Even with so many people affected and decades of research centered on MS, the specific biological mechanisms of the disorder have remained a mystery. Studies have identified that DNA methylation patterns may be associated with the pathogenesis of MS, and there is hope that medications targeting epigenetic factors could one day provide a new pathway for treating the disease. However, it has not been easy to characterise the epigenetic changes that may be associated with MS. Most methods for detecting methylation require a conversion step, such as bisulfite conversion, that provides an added layer of complexity and cost to workflows, as well as the opportunity to introduce errors that could affect experimental results when inappropriate conversion occurs.

Si et al. from the City University of Hong Kong, China, deployed nanopore sequencing from Oxford Nanopore Technologies to perform direct detection of methylation in an animal model of MS³. Their study underscores the value of ultra-rich data generated by nanopore sequencing for elucidating mechanisms of disease, and shows that direct methylation detection provides high-quality information about how epigenetics may influence the onset of MS.

Methylation in the mouse brain

The researchers turned to nanopore sequencing because of its track record in advancing epigenetic studies, noting that it ‘has been applied as a robust tool for investigating genomes, epigenomes, transcriptomes, and epitranscriptomes due to its rapid advances in detecting full-length transcript and base [modifications]’³. With high sensitivity, nanopore technology can detect methylation directly from native DNA — without the need for a conversion step. This capability means that DNA methylation and canonical base sequence data can be produced simultaneously with no additional cost.

For this project, the team used an animal model of MS: mice induced with experimental autoimmune encephalomyelitis (EAE). To pinpoint genes that were differentially expressed in EAE mice, the researchers also analysed a group of healthy control mice. For both groups, mouse brain samples were collected for sequencing and methylation detection. The team prepared four libraries with the PCR-free Ligation Sequencing Kit, sequencing them on a MinION device with an R10.4 MinION Flow Cell.

‘[The] benefits of concurrent analysis of sequence identity, base modifications, real-time, and cost-effective generation of genome-wide data support the application of ONT in studying the brain and spinal cord in different diseases’³.

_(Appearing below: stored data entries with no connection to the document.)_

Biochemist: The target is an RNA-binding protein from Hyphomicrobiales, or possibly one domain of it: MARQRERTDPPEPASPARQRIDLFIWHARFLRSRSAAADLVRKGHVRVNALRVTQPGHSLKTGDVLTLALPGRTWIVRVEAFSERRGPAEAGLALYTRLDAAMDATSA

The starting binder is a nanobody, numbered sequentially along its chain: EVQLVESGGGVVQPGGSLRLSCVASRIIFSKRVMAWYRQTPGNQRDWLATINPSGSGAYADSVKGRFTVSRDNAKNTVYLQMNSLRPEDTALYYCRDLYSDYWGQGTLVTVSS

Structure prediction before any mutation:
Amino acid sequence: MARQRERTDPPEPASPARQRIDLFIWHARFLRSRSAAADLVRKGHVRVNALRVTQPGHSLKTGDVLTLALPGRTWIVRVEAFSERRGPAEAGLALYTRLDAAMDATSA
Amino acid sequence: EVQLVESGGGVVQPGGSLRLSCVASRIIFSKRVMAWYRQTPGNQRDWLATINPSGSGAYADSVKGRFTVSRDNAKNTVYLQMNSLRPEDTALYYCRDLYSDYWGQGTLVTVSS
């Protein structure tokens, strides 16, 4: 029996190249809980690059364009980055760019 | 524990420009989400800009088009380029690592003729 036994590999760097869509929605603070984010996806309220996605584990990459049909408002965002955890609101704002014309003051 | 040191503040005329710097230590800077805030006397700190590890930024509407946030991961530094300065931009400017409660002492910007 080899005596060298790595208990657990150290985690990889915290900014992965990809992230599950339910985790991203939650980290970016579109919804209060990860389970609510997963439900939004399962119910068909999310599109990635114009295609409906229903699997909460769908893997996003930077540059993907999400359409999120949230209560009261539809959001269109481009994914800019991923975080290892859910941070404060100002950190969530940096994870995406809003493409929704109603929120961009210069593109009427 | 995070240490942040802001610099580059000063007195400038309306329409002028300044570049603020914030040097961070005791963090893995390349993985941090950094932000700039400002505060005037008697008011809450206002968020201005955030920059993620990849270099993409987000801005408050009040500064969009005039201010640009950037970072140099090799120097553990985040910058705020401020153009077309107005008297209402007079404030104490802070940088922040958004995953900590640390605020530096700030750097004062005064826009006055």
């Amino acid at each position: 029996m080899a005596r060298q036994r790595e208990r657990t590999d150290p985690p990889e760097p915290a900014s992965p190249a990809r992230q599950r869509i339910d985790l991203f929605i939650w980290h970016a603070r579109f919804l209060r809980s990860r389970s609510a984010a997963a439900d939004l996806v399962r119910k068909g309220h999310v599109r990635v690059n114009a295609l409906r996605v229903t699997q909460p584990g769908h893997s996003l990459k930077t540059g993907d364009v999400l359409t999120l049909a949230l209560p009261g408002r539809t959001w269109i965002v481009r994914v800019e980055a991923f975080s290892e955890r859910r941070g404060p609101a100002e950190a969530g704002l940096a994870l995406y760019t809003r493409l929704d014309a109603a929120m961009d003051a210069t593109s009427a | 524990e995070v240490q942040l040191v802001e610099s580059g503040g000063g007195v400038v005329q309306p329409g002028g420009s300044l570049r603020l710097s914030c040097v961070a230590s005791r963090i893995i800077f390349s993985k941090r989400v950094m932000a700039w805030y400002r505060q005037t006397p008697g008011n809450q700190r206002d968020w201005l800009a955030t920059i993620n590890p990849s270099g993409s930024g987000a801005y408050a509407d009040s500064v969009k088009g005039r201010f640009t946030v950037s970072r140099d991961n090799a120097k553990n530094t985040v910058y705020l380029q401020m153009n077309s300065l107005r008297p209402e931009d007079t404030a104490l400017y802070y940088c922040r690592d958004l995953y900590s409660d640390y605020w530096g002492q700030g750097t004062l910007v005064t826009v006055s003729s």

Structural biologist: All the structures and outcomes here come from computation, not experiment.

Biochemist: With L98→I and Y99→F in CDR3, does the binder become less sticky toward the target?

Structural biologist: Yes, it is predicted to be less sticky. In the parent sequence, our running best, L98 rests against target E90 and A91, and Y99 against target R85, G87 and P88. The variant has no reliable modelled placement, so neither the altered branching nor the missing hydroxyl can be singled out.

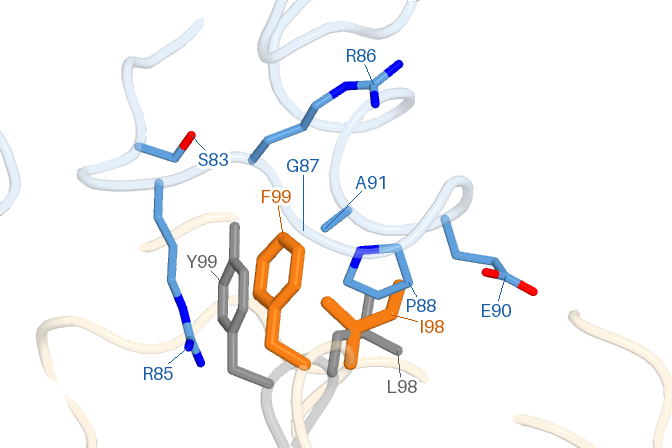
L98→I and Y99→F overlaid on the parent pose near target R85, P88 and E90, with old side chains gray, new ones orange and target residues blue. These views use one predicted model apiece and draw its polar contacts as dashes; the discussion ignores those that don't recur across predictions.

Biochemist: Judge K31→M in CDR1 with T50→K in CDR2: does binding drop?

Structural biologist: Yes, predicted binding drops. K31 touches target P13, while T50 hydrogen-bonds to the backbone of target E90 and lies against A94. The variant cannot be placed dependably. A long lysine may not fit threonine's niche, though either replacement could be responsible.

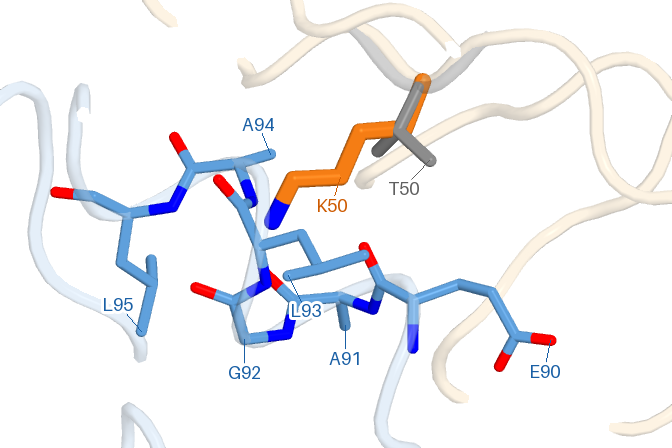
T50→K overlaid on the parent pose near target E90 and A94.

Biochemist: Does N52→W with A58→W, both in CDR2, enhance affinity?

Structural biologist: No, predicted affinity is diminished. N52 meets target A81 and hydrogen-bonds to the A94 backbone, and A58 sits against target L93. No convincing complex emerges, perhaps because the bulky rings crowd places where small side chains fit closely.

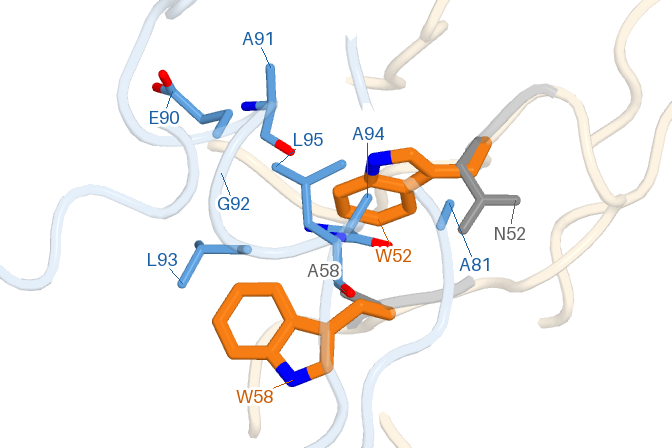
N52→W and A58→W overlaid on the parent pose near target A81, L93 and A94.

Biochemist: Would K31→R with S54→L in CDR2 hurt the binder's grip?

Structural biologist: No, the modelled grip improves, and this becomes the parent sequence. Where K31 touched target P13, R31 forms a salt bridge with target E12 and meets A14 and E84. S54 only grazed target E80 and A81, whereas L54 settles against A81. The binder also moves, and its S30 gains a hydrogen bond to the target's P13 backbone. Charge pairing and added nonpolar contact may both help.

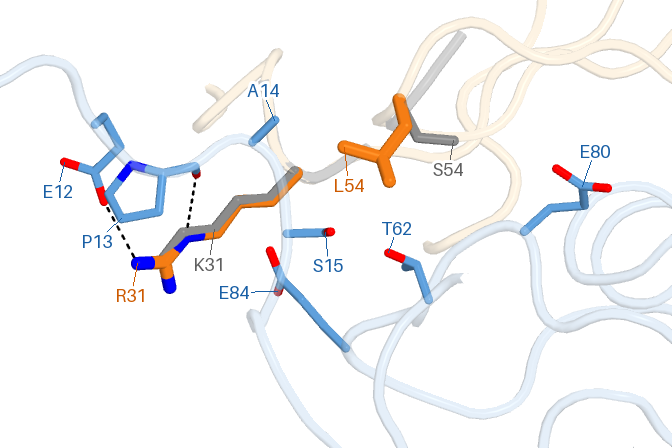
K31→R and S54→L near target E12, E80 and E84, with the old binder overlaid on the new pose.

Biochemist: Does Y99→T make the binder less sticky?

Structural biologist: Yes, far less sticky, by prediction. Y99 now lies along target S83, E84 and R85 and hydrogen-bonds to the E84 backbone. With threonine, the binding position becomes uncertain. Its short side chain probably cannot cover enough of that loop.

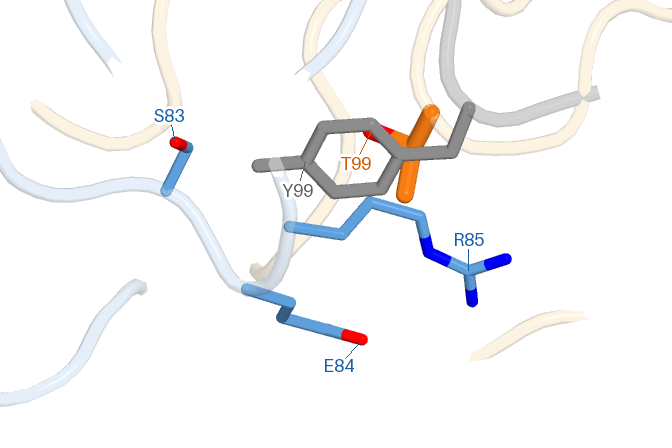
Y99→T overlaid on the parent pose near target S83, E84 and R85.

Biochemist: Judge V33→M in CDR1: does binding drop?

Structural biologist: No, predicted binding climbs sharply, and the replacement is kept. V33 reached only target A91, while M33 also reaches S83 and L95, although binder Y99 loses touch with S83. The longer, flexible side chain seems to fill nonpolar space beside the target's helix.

By comparing the nanopore methylation data from the brain samples of EAE and control mice, the team identified hundreds of epigenetic differences. They found 490 differentially methylated promoters; of those, 163 genes were hypomethylated and 327 genes were hypermethylated.

Next, the team aimed to associate function with those methylation changes. Pathway analysis revealed 215 upregulated functions, including enhanced T cell activation and axon guidance, and 133 downregulated functions, of which reduced vitamin binding and downregulated prolactin were among the major findings. The most hypermethylated gene identified in the comparison was CEND3, which has been detected at increased levels in white blood cells collected for other human studies of MS in identical twins. The study also indicated that EAE mice could have increased lipid metabolism occurring in the brain.

Overall, the researchers reported that the genomic alterations they found ‘were linked to changes in metabolism, immune responses, neuronal functions, and mitochondrial activities, which play important pathophysiological roles during the course of EAE’. While a number of the genes that emerged from the comparative analysis have been flagged as relevant in previous MS studies, the authors noted that DNA methylation data for these genes has not been available before. By elucidating methylation patterns with nanopore sequencing and conducting additional metabolomic analyses, they were able to identify ‘a potential link between the dysregulation of promoter methylation and metabolome in the brain of EAE mice’.